Antiquity in the Americas was founded by Malina Buturović, Kathleen Cruz, and Linda McNulty Perez in Fall 2018. Since then, the group has grown into a collaborative network of individuals pursuing the study of antiquity in the Americas in various ways. Below, we feature a revolving selection of the work from which our current events have benefitted.
Photo Credit: Alex Barber
Katarina ‘Katie’ Guzman was born and raised in San Antonio - a South Texas native, she grew up surrounded by the unique and rich history, art, and writing present in her home city. Katarina has been constantly fascinated with history, both personal and social; especially its effect on the relationships people have to culture, to a place, and to each other. A printmaker by trade, she often uses traditional and non-traditional printmaking techniques in her work to explore the themes of personal and societal relationships to history, as well as to examine the historical narrative itself. Katarina graduated in 2019 from the University of St. Thomas in Houston where she received her B.A. in Studio Arts with a concentration in printmaking. Since graduating, Katarina has been fortunate to work as an artist in residence with community based organizations such as Project Row Houses in Houston. Since the completion of her residency, she has moved back to her home city of San Antonio where she now lives and works.

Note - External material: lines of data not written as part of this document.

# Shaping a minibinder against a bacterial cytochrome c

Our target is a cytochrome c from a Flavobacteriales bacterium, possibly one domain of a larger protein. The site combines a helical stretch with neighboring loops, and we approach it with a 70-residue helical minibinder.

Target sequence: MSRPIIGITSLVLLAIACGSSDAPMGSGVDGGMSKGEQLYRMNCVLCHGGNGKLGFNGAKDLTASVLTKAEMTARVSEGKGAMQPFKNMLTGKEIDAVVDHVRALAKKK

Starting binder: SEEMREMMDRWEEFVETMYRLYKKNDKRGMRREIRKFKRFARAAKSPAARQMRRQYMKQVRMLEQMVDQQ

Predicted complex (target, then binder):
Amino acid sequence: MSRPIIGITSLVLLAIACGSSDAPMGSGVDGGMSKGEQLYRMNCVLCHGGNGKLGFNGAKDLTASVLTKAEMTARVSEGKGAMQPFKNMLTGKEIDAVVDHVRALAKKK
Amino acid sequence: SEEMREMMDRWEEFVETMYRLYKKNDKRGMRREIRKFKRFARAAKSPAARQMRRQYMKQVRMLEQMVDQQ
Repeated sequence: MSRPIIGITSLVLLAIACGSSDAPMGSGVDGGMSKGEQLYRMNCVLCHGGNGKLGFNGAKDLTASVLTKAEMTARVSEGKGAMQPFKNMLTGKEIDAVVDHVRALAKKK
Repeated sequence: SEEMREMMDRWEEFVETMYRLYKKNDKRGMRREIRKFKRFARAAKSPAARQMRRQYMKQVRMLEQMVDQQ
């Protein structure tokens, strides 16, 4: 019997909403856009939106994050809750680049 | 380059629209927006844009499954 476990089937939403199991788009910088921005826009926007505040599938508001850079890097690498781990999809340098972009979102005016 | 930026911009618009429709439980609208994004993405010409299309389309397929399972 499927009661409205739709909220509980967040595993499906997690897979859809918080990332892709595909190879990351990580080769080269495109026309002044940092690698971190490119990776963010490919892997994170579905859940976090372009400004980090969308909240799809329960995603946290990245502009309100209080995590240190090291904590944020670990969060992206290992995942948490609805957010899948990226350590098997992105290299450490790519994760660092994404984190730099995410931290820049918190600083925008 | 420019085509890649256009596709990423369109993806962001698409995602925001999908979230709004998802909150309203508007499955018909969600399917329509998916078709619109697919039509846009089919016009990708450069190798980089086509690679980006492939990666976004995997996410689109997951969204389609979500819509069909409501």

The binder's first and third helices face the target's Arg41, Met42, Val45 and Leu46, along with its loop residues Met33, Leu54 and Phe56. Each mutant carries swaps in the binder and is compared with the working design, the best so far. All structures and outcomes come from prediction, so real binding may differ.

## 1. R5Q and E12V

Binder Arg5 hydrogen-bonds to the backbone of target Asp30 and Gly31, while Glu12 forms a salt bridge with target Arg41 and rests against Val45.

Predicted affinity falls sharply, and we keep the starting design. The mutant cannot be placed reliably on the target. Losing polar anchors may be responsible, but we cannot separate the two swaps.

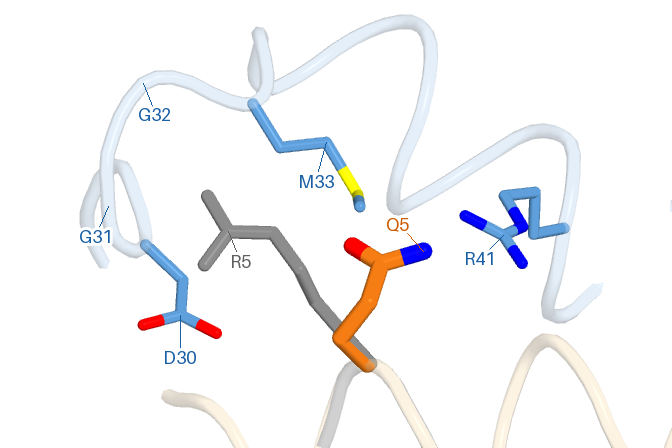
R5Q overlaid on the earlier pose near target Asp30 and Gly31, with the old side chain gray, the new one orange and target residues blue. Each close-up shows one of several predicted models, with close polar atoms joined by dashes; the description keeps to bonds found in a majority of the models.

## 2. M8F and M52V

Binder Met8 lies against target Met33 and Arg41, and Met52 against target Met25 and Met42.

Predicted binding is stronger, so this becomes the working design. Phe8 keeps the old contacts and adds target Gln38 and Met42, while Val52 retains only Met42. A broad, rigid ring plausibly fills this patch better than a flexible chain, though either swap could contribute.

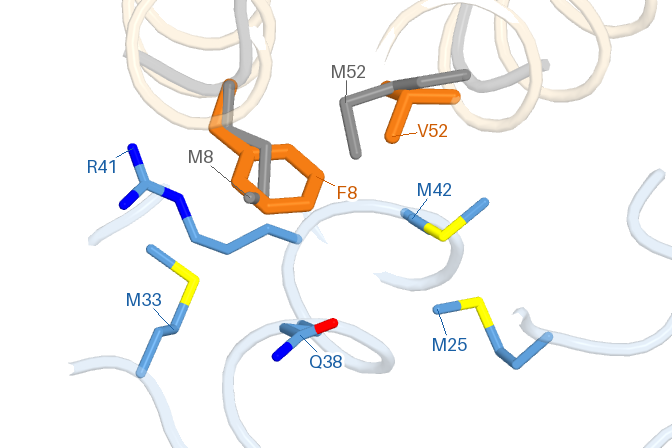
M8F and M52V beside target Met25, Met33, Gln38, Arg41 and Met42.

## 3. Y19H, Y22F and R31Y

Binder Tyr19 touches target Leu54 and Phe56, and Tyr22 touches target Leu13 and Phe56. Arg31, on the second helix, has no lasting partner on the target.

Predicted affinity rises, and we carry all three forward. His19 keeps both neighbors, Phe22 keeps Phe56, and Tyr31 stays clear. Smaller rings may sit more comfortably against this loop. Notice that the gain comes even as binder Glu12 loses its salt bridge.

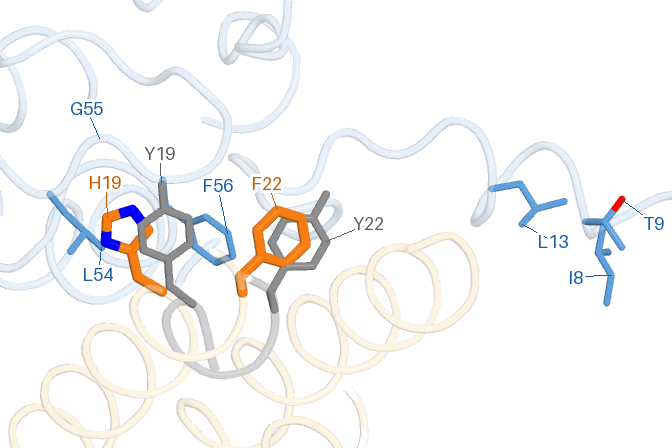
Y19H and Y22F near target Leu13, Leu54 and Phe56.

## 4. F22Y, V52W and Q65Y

Katarina Guzman created the following pieces, collectively titled Síntesis/σύνθεσις, in collaboration with Antiquity in the Americas in anticipation of our conference in April 2021, "Contact, Colonialism, and Comparison" - for more information on the conference, please visit our "Events" page. Clicking on each thumbnail below offers a full look at each piece, and Katarina's accompanying artist's statement provides insight into her creative process and the many layers of meaning within her technique and images.
This body of work, Síntesis/σύνθεσις, is aptly named synthesis. I was struck by the goals of Antiquity in the Americas and the methods and ideas explored in comparing two different bodies of work on two different continents and a wide array of civilizations. My work began with research; being most familiar with High Classical period Greek sculpture, I wanted to delve into art made in earlier periods such as the Archaic and Geometric period. I knew from the beginning that I wanted to incorporate design motifs and compositions from Aztec Codices and elements of architecture from the empire, but it was through looking at the Archaic period and especially Greek vases that distinct visual similarities began to stand out. In composition, color, form, and pattern there was an overlap that can only be described as human ingenuity.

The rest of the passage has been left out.